Today I’m enjoying a well-earned day off, my only one this week and I will be dropping by the restaurant in the afternoon to run through the new menu and tastings, I have been looking forward to my day off because looking out the window anyone would be fooled into thinking I’m sitting on a Greek island, well that’s an exaggeration because the squawking seagulls, the bus roaring past, the stone beach and the polish builder seriously distracting the flow of my writing are a bit of a giveaway. The weather is stunningly hot and I’m soon going to be out in it manipulating my body into thinking its back in front of the 6 burner and salamander, because I miss it already. I have gone for straight weeks without a single day off, because I was helping friends out in restaurants or have been short staffed in my own kitchen, but that’s not unusual as a chef, and I don’t think I’m special because of it, as chefs we all do it, and at the end of it, we breathe a sigh of relief and don’t even consider the option of not doing it again, because secretly we enjoy it!

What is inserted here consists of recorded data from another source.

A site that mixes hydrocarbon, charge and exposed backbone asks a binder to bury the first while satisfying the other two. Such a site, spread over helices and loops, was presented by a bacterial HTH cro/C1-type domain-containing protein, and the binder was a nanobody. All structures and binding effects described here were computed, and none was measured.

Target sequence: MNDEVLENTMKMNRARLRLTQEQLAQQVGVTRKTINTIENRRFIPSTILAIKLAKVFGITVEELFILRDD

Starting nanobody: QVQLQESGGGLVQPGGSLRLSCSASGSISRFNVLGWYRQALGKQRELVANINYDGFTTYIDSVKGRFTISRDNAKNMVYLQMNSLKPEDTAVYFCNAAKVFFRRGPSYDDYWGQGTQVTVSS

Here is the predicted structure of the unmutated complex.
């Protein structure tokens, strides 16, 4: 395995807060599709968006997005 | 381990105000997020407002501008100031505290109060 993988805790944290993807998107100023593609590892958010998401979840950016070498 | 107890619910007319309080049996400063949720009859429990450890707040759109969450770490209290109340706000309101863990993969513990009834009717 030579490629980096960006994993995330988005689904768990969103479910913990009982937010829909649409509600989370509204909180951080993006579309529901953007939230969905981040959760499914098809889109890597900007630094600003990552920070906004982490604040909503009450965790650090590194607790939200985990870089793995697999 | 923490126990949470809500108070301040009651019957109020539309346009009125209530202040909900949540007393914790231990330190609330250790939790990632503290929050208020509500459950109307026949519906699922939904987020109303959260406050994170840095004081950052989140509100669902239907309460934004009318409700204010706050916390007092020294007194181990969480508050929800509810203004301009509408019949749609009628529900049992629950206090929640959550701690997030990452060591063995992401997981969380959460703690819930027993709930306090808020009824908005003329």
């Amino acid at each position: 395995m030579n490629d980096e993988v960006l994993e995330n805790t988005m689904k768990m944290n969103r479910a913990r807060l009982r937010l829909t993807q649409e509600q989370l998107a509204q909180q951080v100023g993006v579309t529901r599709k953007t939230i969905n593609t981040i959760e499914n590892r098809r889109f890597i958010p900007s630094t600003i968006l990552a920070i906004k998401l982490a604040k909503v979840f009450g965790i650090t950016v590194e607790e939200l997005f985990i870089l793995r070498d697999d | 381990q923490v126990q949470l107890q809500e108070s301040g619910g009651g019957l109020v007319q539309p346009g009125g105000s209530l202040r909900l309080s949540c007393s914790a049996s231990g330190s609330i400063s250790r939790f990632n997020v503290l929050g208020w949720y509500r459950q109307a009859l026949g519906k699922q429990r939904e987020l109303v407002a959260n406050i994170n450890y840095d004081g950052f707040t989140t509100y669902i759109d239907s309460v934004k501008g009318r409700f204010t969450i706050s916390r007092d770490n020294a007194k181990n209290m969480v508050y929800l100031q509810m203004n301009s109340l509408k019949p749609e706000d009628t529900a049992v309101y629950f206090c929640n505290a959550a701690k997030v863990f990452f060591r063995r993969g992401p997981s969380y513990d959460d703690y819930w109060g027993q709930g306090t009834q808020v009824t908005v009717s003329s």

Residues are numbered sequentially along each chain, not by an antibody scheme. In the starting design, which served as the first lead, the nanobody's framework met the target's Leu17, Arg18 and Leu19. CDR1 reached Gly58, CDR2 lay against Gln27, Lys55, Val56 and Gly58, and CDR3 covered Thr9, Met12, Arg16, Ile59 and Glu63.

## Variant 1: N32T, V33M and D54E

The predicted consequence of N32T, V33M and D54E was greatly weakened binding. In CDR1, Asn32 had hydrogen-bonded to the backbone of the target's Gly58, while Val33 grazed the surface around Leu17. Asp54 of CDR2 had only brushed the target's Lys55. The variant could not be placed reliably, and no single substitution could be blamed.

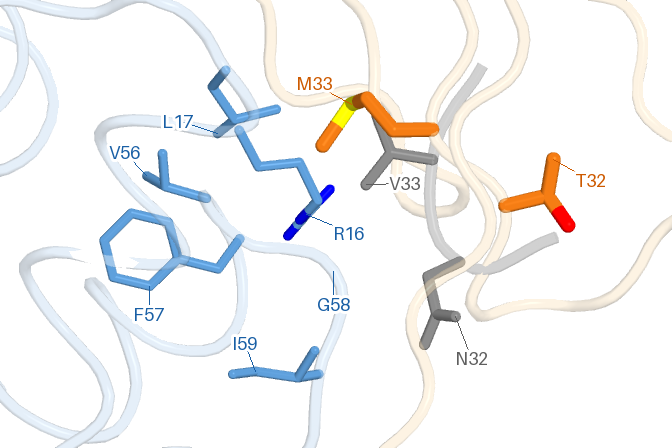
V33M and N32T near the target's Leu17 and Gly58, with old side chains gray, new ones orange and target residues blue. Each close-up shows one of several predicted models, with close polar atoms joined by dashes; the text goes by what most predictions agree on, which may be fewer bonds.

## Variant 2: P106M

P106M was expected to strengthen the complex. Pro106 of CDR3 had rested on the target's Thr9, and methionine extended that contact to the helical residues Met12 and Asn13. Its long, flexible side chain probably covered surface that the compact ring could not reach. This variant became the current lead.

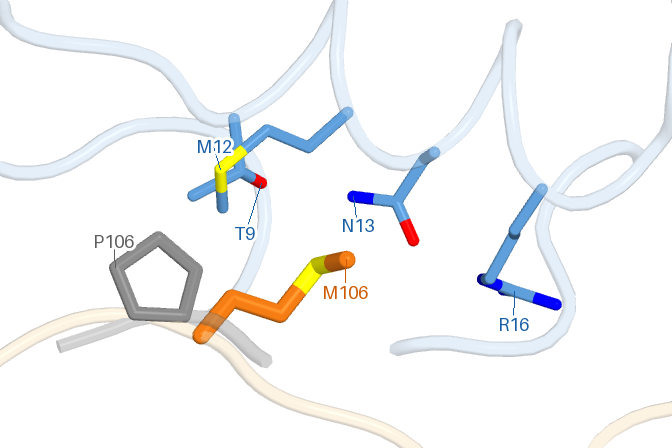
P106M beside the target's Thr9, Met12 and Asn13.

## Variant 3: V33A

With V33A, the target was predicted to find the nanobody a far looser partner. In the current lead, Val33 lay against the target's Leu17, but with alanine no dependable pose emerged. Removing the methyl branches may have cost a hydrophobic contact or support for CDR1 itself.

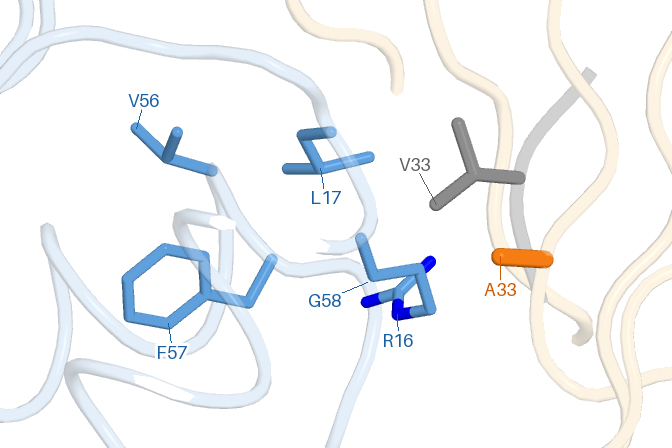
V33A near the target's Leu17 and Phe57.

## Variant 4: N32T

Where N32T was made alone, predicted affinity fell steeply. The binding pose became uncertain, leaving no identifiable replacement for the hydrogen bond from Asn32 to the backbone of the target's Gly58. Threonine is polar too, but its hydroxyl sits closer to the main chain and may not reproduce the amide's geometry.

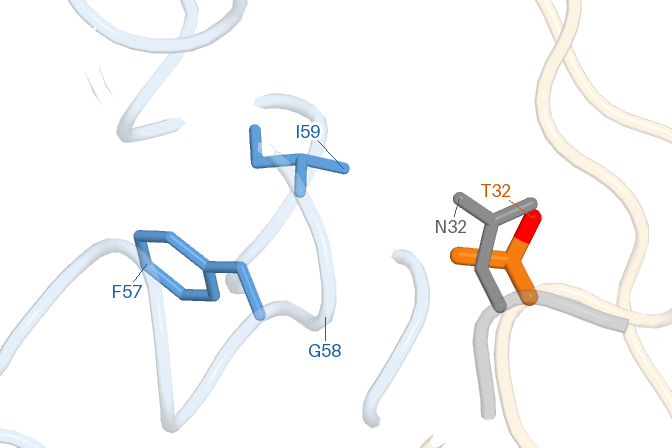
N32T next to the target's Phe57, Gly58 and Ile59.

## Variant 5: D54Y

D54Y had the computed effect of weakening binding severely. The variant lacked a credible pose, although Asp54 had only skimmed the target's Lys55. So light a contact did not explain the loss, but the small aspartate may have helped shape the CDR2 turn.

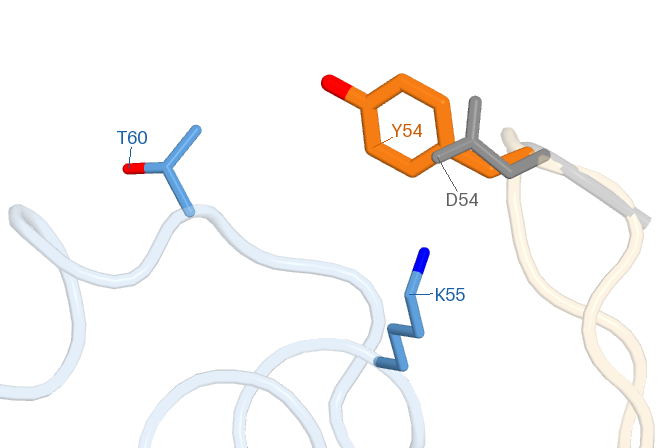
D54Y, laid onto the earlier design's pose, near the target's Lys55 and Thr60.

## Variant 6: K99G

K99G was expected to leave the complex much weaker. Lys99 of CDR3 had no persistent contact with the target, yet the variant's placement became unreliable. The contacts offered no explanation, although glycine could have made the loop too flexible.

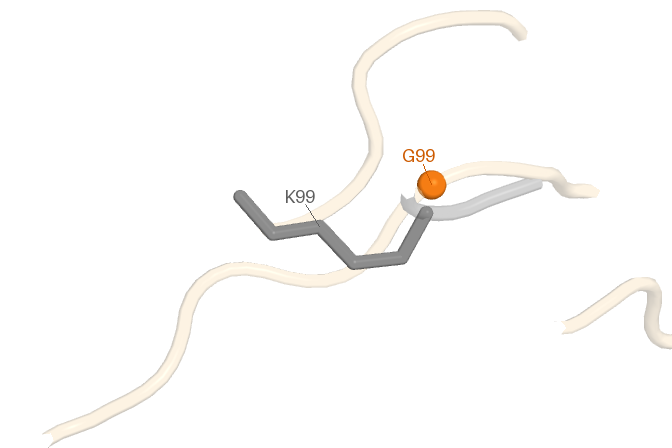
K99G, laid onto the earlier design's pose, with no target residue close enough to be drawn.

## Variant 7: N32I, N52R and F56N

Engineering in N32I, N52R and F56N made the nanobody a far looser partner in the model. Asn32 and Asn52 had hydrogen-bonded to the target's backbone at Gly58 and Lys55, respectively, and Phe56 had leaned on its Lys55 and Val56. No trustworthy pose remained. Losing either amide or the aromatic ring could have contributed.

Each chef has a certain sadistic element to their personality, we miss the kitchen because most of our friends are either still slogging it out in a dripping hot sweat box or working their normal socially acceptable hour’s job. We miss being creative, turning raw ingredients into something special and devising new ideas and concepts, challenging ourselves and constantly asking the question “what about this, with that?” Only one way to find out, get creative. We miss the pressure and the violent time restraints; we’re too used to living off a little amount of sleep. It is possible to be tired from too much sleep. We miss the friend standing next to us on the stove or pass that we share so many hours, jokes and banter.
So I’m looking forward to going into work today, because we’re going to get together as a team and taste and discuss the new menu, probably have a little joke and talk about what we did after service last night, well one of the chefs already knows because he called me late last night to run through a few things and ended up taking the piss out of me for making myself a ploughman’s at 11.30, so I’m expecting a little bit of food snobbery banter.
As chefs we all look forward to a day out of the extreme pressure and temperatures, but bottom line. We all secretly can’t wait to get back too it, and I will probably a little dehydrated because I might have a few beers tonight.